On a slightly (but not much) lighter note we also drove to see the Volga-Don Canal. It was built in 1952 by one million people, including 236,000 Axis prisoners of war and Russian Gulag inmates. There is a huge Stalinesque neoclassical arch that marks the first lock in the canal which connects the White and the Black Seas via the Volga and Don Rivers. And there is one of the largest statues of Lenin that I have seen overlooking the Volga. It was previously a statue of Stalin.

Finally we went to see the Museum Reserve of Old Sarepta. Now an outlying suburb of Volgograd known as the Krasnoarmeysk (Red Army) district it was once the German colony of Sarepta. Today the entire quarter is a museum reserve set around a square and a beautiful Lutheran church dating from the late 18th century. The original settlers were German missionaries who arrived in 1765 with the aim of proselytising. Failing in that, they became the mustard tycoons of Russia. Although the last of the German descendants left before WWII they still make mustard in the area and we had lunch in the delightful pseudo-German cafe Glich where we ate several types of sausage with mustard. We were taken by surprise by the wedding going on in the church with the bride and groom and two flower girls gliding around in a cloud of dry ice!

At the end of our visit we returned to Moscow on the overnight sleeper train, a journey taking 18 hours rather than 1 and half on the flight! We went 1st class with a private 2 berth cabin and the price included both an evening meal and breakfast served in our cabin. It does not include alcohol but luckily the restaurant car with a bar was just 2 carriages away so we went along for a pre-dinner drink where I tried the ‘shite’ white wine! The first part of the journey, before it got dark, was across flat open steppe with scrubby bushes and stunted trees. In the morning, when we awoke, we were back to the birches, pines, and rivers of the north, lining the railway tracks.

I enjoyed the gentle pace of the train trundling along at a top speed of 100 km/hour (60 mph) gazing out the window and reading my book. I got a surprisingly good nights sleep and we arrived back in Moscow at the very civilised hour of 9.30 in the morning.

All in all an excellent weekend away, but a couple of days is all you need!

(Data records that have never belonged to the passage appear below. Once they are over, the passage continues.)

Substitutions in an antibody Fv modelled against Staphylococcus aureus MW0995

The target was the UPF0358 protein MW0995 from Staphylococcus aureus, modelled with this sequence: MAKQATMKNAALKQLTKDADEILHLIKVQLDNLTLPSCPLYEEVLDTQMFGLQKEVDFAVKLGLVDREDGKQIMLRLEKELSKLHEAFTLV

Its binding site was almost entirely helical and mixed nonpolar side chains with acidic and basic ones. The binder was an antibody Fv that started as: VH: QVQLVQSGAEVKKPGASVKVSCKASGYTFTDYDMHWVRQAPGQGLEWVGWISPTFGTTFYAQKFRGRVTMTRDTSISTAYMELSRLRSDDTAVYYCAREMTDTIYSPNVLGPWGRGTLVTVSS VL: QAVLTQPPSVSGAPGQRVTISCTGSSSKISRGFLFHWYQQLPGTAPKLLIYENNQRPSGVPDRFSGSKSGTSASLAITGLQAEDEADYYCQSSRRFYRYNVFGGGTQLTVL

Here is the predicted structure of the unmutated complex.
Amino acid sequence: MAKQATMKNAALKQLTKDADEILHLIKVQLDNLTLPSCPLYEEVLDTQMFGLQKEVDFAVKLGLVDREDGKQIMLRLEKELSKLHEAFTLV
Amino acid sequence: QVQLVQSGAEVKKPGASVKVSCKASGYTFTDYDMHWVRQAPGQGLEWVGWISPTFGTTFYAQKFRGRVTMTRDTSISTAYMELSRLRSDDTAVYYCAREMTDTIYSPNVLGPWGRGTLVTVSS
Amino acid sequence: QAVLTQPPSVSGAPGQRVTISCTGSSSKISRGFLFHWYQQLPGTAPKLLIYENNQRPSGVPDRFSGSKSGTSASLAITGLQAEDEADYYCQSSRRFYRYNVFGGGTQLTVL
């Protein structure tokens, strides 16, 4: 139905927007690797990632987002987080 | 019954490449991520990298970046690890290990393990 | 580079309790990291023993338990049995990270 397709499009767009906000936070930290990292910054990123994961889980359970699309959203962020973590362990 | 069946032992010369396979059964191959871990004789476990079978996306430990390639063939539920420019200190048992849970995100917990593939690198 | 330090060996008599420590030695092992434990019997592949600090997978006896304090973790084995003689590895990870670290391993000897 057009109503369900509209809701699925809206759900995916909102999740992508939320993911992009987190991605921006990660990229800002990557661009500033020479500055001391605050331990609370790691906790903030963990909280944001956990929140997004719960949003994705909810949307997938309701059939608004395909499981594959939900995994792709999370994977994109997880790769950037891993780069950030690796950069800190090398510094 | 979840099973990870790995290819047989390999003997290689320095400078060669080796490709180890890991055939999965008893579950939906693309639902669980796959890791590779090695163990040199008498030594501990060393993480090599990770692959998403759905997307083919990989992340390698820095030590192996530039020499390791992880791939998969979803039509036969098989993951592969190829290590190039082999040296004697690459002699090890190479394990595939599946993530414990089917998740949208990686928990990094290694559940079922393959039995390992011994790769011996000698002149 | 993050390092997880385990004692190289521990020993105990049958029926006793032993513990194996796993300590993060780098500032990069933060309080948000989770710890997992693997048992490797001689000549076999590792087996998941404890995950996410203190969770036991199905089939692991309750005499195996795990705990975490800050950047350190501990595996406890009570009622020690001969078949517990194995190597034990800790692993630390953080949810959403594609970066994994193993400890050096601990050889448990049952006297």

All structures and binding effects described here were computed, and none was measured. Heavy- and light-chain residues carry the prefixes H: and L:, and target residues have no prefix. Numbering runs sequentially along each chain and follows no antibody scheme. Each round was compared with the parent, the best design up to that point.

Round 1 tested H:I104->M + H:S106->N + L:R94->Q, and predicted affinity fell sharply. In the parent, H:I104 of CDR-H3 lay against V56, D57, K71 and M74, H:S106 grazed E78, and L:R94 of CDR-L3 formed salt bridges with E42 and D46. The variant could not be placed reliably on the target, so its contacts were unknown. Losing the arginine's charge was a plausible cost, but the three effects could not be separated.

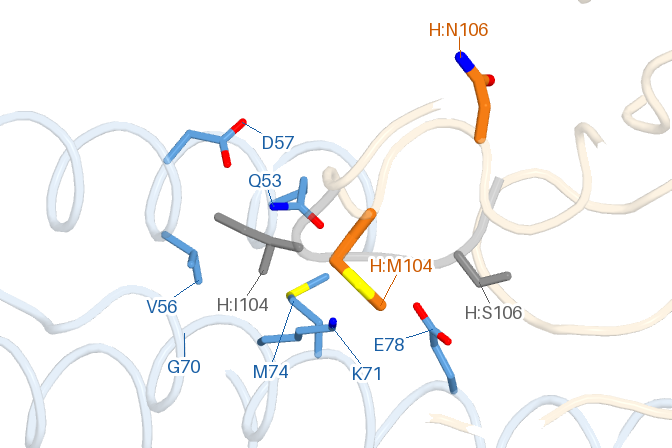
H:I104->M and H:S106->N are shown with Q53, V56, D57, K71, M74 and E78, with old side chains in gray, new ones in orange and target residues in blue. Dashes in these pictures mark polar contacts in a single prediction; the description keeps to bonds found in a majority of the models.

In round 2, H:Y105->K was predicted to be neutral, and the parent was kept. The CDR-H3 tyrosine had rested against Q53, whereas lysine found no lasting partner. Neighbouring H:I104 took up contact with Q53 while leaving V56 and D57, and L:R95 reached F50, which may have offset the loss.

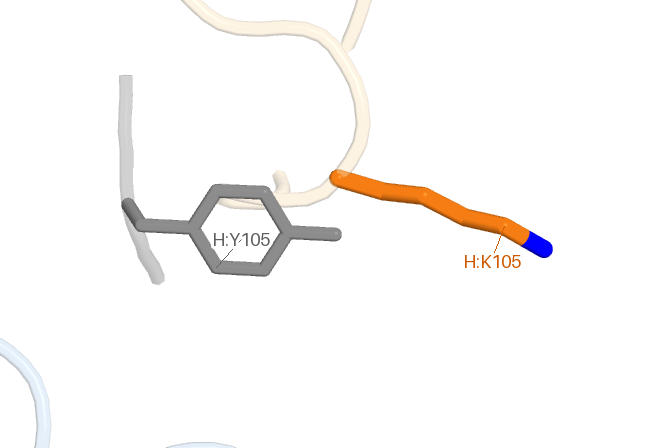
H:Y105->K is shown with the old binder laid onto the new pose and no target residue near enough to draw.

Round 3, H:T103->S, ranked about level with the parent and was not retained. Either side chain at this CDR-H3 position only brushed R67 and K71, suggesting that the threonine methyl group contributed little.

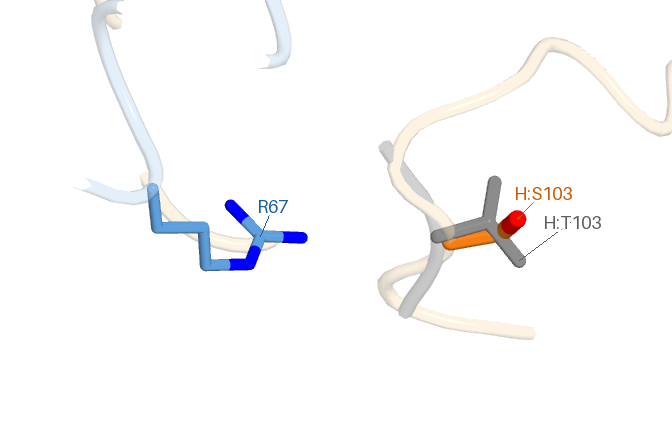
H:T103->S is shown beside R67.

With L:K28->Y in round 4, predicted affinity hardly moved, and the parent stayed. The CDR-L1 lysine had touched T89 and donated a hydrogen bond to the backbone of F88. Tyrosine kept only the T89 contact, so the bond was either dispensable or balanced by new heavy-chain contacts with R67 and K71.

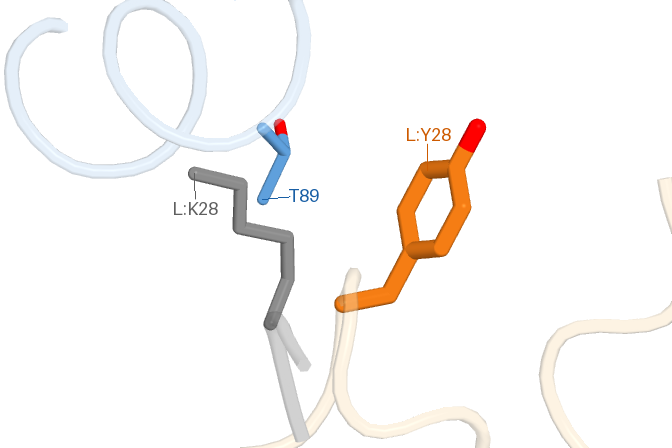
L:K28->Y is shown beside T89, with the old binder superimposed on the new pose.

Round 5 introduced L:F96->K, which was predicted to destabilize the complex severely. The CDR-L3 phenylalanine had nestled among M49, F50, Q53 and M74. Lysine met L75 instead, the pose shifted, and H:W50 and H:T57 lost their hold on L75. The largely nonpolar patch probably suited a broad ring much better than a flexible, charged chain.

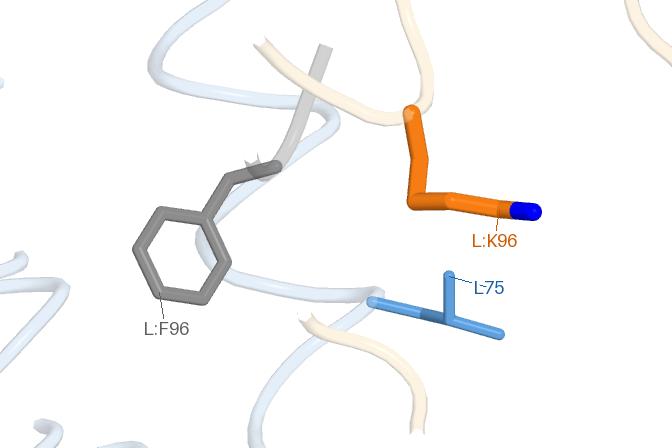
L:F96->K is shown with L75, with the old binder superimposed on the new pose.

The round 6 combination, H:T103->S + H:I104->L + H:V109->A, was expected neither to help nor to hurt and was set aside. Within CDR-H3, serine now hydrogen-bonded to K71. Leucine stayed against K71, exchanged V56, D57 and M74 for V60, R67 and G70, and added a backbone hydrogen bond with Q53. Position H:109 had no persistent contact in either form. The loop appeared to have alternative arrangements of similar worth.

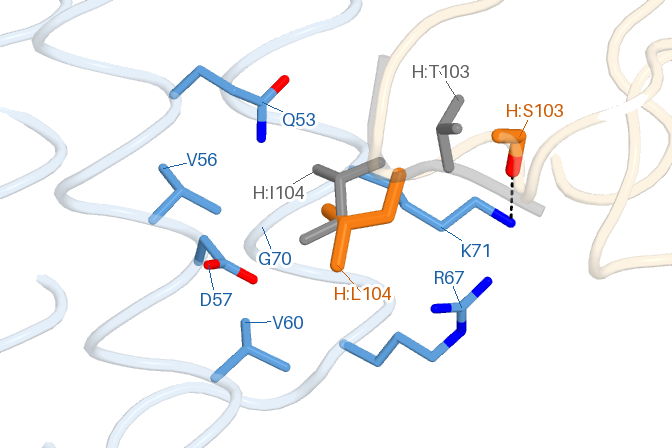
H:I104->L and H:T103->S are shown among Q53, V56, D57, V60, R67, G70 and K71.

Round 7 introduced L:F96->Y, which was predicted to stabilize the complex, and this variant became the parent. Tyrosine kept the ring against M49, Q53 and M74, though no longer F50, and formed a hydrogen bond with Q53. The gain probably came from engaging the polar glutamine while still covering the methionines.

5 thoughts on “A weekend in Volgograd and a night on the train

  1. Once again, pictures were amazing and I’m really enjoying learning about Russia Pip so thank you. My favorites were the pictures of the swings (what a clever idea) and the pictures of the huge statues. Hard to see those blocks with random German names on them. I cannot even fathom all those deaths. Just sad.

    Liked by 1 person

      1. Ditto if you ever make it out to Chelyabinsk! I’ll probably be in Moscow at some point, when it’s safer to travel. Hope we can meet up and share stories in person someday.